[PATCH v7 00/17] Introduce ACPI for ARM64 based on ACPI 5.1

Will Deacon will.deacon at arm.com
Fri Jan 16 07:49:13 PST 2015


On Fri, Jan 16, 2015 at 03:40:28PM +0000, Arnd Bergmann wrote:
> On Friday 16 January 2015 15:33:20 Will Deacon wrote:
> > On Fri, Jan 16, 2015 at 03:14:13PM +0000, Arnd Bergmann wrote:
> > > On Friday 16 January 2015 14:55:45 Will Deacon wrote:
> > > > On Fri, Jan 16, 2015 at 02:45:30PM +0000, Tom Lendacky wrote:
> > > > > I have tested ACPI-enablement patches for the amd-xgbe/amd-xgbe-phy
> > > > > drivers that I'm about to submit upstream with the V7 patch series
> > > > > on the AMD Seattle server platform. There does not appear to be support
> > > > > for the _CCA attribute in this patch series.
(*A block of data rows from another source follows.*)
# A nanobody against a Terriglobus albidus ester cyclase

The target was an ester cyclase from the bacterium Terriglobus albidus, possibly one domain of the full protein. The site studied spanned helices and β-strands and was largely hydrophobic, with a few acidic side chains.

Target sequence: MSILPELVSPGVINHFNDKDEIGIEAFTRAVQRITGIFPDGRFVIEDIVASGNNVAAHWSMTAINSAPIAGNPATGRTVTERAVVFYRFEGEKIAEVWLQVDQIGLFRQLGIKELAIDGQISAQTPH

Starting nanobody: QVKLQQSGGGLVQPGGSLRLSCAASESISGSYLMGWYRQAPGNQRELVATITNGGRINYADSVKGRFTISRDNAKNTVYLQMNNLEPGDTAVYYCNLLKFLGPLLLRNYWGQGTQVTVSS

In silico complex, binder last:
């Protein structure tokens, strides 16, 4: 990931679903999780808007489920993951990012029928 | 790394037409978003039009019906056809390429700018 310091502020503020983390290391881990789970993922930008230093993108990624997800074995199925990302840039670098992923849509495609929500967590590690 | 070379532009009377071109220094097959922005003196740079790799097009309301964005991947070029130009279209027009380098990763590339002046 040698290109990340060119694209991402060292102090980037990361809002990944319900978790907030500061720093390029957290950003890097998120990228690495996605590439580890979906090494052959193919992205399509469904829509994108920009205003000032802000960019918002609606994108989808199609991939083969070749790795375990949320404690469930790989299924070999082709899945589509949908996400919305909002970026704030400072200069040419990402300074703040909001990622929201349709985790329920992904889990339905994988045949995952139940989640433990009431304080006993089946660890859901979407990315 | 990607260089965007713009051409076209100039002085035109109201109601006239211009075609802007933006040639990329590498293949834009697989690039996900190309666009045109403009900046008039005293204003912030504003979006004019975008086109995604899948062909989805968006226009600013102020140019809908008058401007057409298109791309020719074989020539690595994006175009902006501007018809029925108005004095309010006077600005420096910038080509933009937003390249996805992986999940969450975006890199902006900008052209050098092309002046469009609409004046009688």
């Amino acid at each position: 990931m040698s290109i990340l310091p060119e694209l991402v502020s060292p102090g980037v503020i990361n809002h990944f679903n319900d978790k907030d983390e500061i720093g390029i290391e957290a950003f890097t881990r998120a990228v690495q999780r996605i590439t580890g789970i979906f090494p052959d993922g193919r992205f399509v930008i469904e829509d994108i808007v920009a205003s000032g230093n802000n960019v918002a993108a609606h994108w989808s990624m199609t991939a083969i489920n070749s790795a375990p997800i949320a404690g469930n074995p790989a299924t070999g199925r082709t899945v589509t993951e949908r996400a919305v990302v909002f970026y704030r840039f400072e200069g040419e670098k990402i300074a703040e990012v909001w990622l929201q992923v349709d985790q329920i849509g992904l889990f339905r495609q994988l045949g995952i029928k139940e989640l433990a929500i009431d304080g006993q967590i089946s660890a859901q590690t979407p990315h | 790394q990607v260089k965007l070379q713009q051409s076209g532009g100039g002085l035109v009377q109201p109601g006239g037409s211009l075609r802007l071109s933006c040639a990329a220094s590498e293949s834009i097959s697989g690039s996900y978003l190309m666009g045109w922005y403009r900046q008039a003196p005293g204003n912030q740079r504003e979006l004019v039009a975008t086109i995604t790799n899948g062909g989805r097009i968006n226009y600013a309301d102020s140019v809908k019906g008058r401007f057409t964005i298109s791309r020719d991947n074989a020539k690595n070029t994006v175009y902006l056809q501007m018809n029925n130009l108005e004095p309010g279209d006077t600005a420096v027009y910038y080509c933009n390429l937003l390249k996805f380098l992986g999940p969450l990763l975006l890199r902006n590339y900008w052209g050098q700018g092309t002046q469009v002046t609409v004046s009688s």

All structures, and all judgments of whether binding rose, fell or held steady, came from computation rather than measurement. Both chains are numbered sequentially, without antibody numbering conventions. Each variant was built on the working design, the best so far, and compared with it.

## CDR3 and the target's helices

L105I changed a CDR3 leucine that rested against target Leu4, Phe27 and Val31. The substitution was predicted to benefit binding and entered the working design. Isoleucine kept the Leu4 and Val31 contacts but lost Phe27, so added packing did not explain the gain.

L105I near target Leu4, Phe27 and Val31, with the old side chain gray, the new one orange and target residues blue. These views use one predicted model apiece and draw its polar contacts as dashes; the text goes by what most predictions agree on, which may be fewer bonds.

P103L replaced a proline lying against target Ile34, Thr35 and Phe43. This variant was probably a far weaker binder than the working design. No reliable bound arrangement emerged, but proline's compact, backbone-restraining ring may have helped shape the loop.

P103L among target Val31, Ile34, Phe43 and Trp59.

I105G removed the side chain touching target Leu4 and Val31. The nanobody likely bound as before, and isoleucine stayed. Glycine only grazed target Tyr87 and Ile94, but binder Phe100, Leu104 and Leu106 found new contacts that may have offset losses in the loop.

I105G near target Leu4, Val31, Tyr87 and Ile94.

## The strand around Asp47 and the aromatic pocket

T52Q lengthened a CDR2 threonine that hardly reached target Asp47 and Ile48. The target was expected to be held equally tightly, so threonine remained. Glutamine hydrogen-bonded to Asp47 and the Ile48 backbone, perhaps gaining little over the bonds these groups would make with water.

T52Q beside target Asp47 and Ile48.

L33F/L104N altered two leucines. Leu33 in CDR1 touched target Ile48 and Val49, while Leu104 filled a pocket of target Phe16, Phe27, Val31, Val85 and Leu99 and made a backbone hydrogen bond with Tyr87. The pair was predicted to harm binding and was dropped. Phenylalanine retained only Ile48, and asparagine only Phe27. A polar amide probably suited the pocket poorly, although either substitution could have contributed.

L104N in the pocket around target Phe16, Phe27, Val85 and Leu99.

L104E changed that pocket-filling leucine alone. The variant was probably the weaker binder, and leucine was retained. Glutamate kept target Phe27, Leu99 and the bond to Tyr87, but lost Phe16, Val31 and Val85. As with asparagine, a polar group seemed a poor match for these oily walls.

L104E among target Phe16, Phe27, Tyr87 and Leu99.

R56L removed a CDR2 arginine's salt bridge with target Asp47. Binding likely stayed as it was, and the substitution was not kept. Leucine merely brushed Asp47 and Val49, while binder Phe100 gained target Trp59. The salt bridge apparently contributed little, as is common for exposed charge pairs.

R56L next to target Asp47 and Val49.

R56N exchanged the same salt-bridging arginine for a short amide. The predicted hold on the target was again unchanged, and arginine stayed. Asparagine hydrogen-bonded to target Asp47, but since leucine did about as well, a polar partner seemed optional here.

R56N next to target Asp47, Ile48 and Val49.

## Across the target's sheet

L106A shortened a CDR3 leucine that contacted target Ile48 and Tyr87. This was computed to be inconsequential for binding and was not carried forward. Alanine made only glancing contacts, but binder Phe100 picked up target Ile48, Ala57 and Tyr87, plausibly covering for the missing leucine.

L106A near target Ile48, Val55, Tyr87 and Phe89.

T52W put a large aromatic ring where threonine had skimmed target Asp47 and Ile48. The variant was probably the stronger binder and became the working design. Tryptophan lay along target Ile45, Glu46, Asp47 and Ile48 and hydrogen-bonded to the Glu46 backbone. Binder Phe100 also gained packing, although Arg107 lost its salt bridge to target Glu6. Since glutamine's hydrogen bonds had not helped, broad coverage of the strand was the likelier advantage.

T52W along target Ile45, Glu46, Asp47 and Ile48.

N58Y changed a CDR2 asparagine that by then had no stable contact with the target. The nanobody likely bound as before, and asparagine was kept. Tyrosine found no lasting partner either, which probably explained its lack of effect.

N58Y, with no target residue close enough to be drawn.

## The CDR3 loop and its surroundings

The amd-xgbe driver will
> > > > > setup the device domain and cache attributes based on the presence of
> > > > > this attribute, but it requires the arch support to assign the proper
> > > > > DMA operations in order for it to all work correctly.
> > > > > 
> > > > > Overriding the _CCA attribute in the driver, I was able to successfully
> > > > > test the driver and this patch series.
> > > > 
> > > > Hopefully this will all be addressed when the IORT parts of ACPI have
> > > > settled down (the current proposal allows for these attributes to be
> > > > described as well as their interaction with things like IOMMUs).
> > > > 
> > > > In the meantime, are you falling back to non-coherent DMA? If so, what
> > > > attributes have you settled on? We need to be really careful not to
> > > > corrupt data during cache invalidatation when mapping a non-coherent
> > > > buffer for the CPU.
> > > 
> > > I think in case of ACPI we should use cache-coherent as the default,
> > > as this is what all servers will use for DMA masters.
> > 
> > I don't agree. The dma-coherent we have for device-tree isn't nearly
> > expressive enough for the kind of things we want to describe and there's
> > no reason to make the same mistake in ACPI, especially as it *is* being
> > addressed by IORT. If we run with _CCA, then we're going to be stuck
> > supporting something that isn't fit for purpose and which will likely be
> > abused to describe both fixed features of the system and software
> > configuration preferences. It also opens up a can of worms if we have to
> > support a mixture of _CCA and IORT in the future.
> > 
> > Or are you suggesting that we ignore _CCA and just assume cache-coherency?
> > In that case, how do we support systems that aren't cache coherent, where
> > not being cache coherent includes devices that require either device or
> > IOMMU configuration to enable cacheable transactions?
> 
> I was thinking we'd ignore _CCA because as you say a simple on/off flag
> would not be enough to describe what we have to do for noncoherent
> devices. I can't think of any reason why a server hardware would include
> noncoherent devices, so if they are configurable they should be configured
> into coherent mode by the firmware.

The on-board ethernet on Seattle requires the driver to program its AXI
attributes, so configuring it to be a coherent master actually means
"program the same cacheable AXI settings as you have on the CPU". That
sounds like Linux should be doing it to me, but even if the firmware takes
a guess at "normal cacheable WBRWA", it's not clear to me whether that
register persists across things like adapter reset.

Tom?

There's also the situation where the firmware hasn't initialised the
register and Linux realises this during probe. What should it do then?